Before you leave, I wish to remind you:

You need to figure out how to resolve Free Will for a God who must *guarantee* necessary outcomes to correct your contradictory theological ideas about God re:Contingency.


Rich - #52944

March 2nd 2011

R Hampton (59327):

Thanks for the free advice, which in this case is worth just about exactly what it cost me.

I doubt I’ve made any statement about free will at all, and I certainly haven’t offered a systematic position on it, so your continued accusation that I have contradictory ideas on the subject is baseless.

In any case, since, as demonstrated over the past year, you have little knowledge of theology, other than a superficial and error-filled understanding of Aquinas, and a wildly liberal and historically uninformed understanding of the teaching of your own Church regarding naturalism and evolution, you are surely not the person to give me my walking instructions for future research.

Still, I have to thank you.  Though I’ve learned not a single thing *from* you about theology, I’ve learned a lot by debating *with* you, as, in order to show you why so many of your ideas are confused or erroneous, I’ve had to review many subjects, brushing up on old material, while acquiring new insights.  So you’ve unwittingly furthered my education.

Oh, and if you’d like some free educational advice in return:  Learn to occasionally admit error.  In a whole year I’ve never seen you do it.

Goodbye, R. Hampton.


R Hampton - #53001

March 2nd 2011

Rich,

Fair enough. If you don’t believe in Free Will, then I can’t fault you for a contradictory position on Contingency/Randomness.

But for those of us who do accept Free Will - and you claim that “And what modern ID proponent does not believe in free will? Most ID proponents are very orthodox Protestants or Catholics.” - then you must admit that we accept that God is not bound by strict causality as you continually argue (vis-a-vis the possible death of a worm critical to Man’s evolution).

So If most ID proponents and TE’s such as myself don’t doubt that Free Will and Providence are compatible, what then is the purpose of your argument? By your own admission you are not advocating a common ID or a orthodox Protestant/Catholic position.


R Hampton - #53022

March 3rd 2011

“Does Providence, therefore, bring necessity to things forseen, and, as a consequence, is contingency removed? HUTT. thus answers: “A reply is most correctly made by another distinction. But if, indeed, pure or absolute necessity, or necessitas consequentis, be understood, it is absolutely necessary denied that Providence brings necessity to things forseen.

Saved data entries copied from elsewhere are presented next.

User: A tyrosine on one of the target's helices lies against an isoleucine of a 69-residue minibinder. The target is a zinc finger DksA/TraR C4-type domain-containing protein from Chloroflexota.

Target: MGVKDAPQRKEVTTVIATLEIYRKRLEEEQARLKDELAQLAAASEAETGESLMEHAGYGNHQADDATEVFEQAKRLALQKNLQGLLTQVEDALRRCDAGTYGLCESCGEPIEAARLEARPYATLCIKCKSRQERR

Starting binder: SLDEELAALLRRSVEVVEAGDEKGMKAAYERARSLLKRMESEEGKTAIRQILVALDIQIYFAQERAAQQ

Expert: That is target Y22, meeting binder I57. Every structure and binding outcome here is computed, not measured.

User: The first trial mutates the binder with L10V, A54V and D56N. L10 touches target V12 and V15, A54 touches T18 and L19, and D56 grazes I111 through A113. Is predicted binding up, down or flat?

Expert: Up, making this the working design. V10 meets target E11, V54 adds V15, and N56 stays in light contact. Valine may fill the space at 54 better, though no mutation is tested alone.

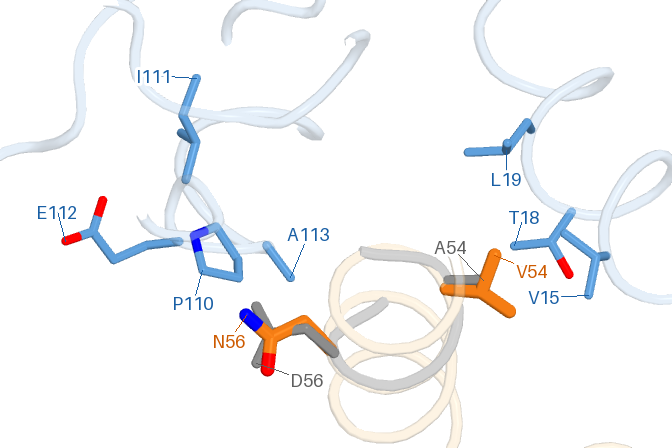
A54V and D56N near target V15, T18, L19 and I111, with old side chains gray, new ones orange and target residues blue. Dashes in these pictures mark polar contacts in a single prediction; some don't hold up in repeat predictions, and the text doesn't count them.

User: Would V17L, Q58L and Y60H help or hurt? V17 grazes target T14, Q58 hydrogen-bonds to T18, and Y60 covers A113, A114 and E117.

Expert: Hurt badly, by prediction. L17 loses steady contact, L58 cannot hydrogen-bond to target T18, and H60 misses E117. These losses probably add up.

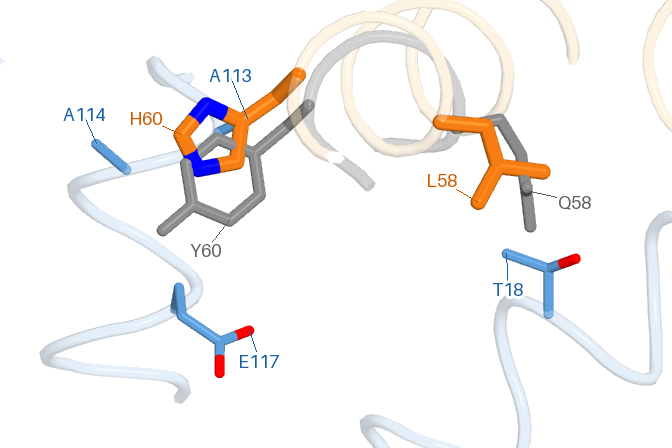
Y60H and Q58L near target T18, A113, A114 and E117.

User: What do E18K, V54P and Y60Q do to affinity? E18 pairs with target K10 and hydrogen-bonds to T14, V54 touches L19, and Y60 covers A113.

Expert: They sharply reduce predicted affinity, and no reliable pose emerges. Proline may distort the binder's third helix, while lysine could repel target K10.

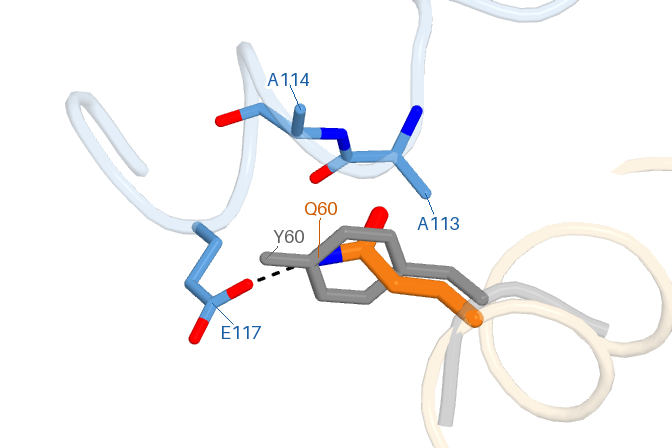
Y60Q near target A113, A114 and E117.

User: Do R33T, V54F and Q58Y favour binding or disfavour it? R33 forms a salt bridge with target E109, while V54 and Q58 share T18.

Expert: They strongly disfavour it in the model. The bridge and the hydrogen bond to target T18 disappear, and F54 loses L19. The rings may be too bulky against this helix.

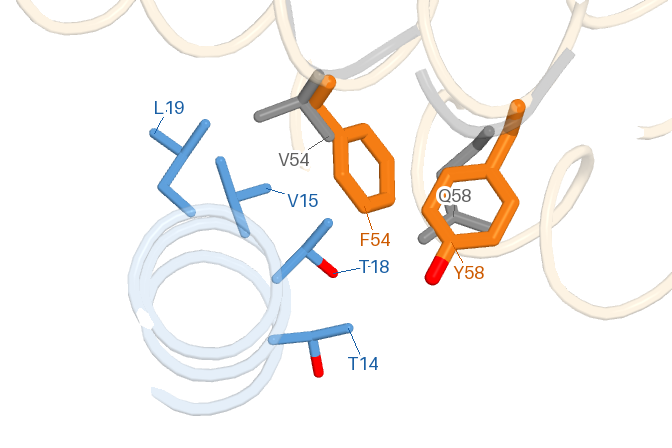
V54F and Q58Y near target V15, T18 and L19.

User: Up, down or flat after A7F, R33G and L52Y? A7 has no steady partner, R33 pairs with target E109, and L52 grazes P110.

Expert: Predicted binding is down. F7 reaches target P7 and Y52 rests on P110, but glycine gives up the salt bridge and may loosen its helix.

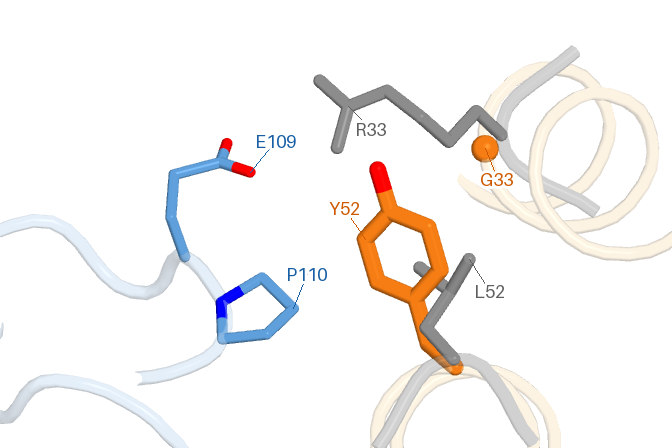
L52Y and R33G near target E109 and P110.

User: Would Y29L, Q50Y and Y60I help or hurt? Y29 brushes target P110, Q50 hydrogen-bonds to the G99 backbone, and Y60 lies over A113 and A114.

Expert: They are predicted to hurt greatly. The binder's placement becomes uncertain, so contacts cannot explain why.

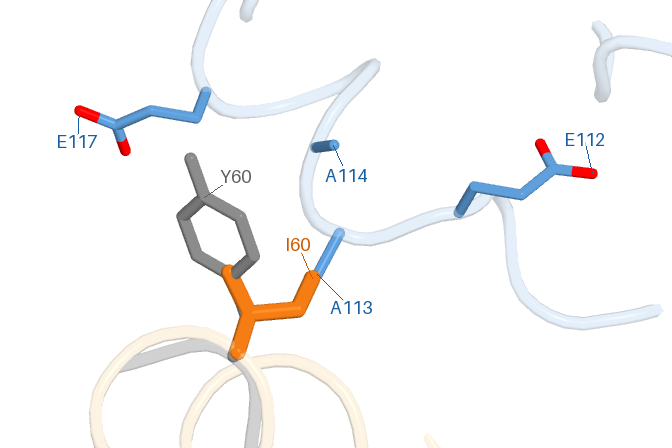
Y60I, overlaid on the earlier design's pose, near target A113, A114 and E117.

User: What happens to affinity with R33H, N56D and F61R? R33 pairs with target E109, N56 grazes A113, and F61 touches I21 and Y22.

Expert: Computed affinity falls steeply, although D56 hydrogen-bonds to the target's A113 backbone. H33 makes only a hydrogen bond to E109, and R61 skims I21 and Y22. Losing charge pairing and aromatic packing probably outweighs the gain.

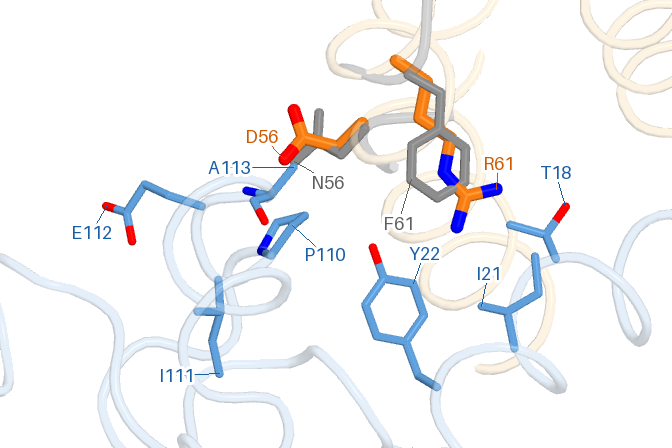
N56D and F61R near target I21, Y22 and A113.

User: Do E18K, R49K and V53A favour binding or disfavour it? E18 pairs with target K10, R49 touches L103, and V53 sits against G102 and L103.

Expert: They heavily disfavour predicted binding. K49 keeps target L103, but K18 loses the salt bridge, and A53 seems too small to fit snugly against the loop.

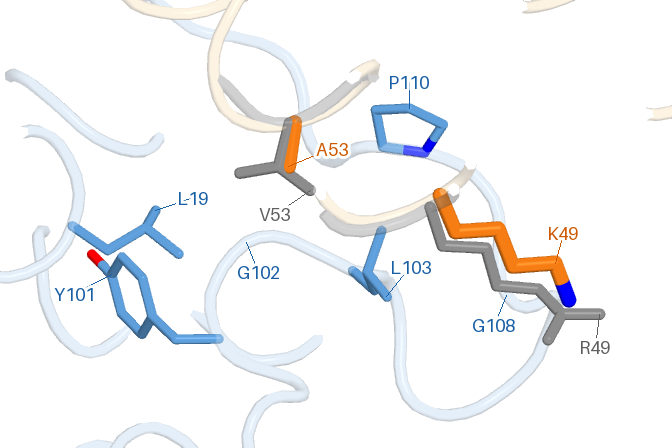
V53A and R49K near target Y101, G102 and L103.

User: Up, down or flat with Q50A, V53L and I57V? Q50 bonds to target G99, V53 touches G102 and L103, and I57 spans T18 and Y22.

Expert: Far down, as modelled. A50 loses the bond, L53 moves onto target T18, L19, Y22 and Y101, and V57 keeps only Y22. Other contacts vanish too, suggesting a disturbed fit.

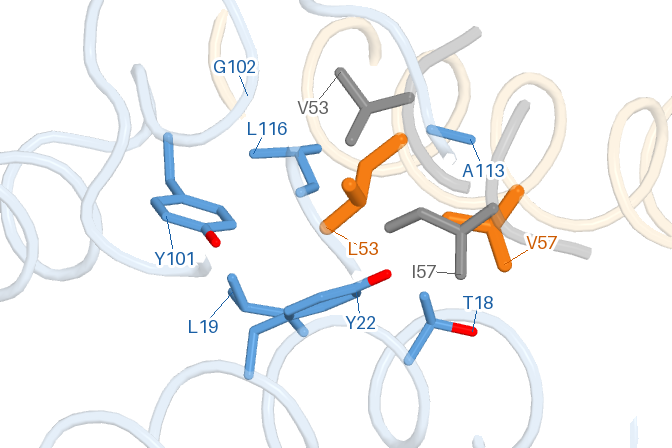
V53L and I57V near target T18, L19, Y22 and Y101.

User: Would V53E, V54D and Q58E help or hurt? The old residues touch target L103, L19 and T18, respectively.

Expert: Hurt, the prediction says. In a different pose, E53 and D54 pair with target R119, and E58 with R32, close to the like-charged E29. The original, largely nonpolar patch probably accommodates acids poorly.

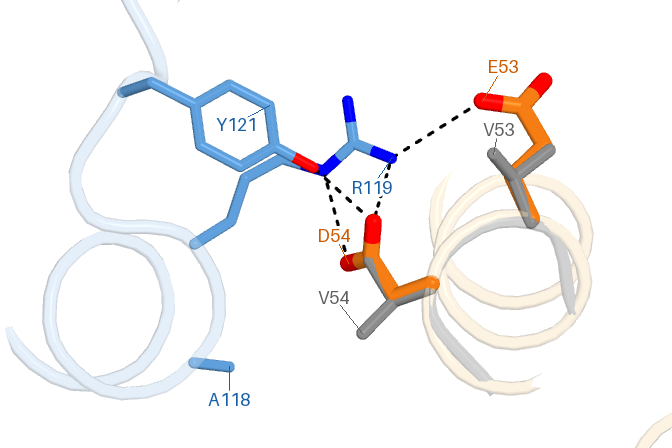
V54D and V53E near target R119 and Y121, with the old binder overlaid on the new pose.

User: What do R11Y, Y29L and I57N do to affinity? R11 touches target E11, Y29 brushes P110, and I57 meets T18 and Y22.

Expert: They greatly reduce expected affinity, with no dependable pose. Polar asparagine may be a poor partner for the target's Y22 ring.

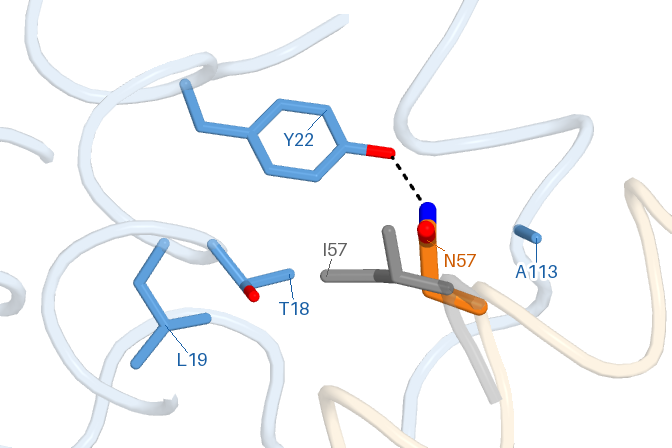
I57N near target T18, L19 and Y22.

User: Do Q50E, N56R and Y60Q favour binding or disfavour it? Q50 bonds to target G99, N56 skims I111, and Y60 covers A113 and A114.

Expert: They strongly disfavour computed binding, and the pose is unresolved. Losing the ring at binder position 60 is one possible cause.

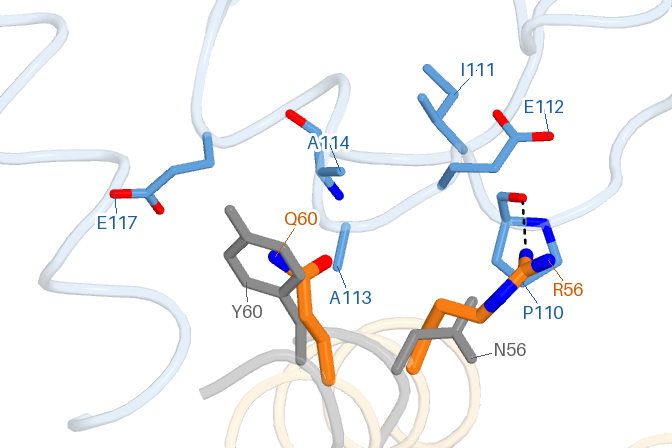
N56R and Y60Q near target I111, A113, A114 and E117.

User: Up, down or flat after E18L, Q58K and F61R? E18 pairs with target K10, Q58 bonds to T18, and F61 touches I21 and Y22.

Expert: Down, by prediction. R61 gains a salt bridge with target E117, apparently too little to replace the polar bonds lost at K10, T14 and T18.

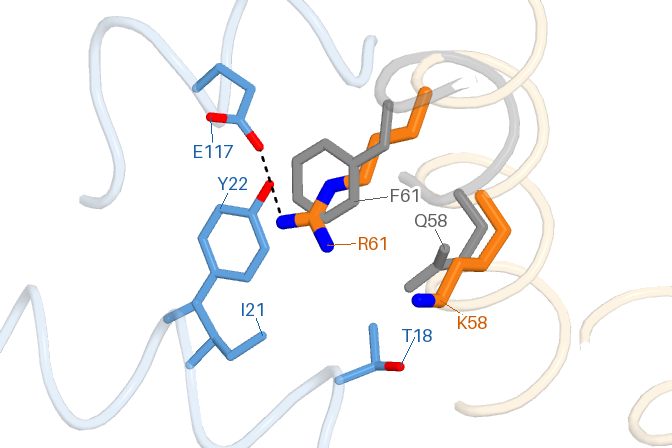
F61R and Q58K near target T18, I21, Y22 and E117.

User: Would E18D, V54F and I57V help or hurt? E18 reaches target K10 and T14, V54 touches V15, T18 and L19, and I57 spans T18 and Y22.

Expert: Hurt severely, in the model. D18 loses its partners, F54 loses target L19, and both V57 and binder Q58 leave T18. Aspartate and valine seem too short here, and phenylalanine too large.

For thus no place would be left any longer for natural causes, nor any liberty of the human will. Nevertheless, that both are subordinate to the Providence of God, and can exist, together with it, without contradiction ... Thus the betrayal of Judas, with respect to Divine Providence, is said to be necessary by necessity of consequence, because God undoubtedly foresaw from eternity that Judas, from intended malice and with fixed purpose, would betray Christ; but contingent, in so far as he was able to resist the wicked desires of his will and not to betray Christ. Nevertheless, if Judas would have resisted the temptation, God would have also foreseen this from eternity, and thus (by his not betraying) the Providence of God could not have been deceived.”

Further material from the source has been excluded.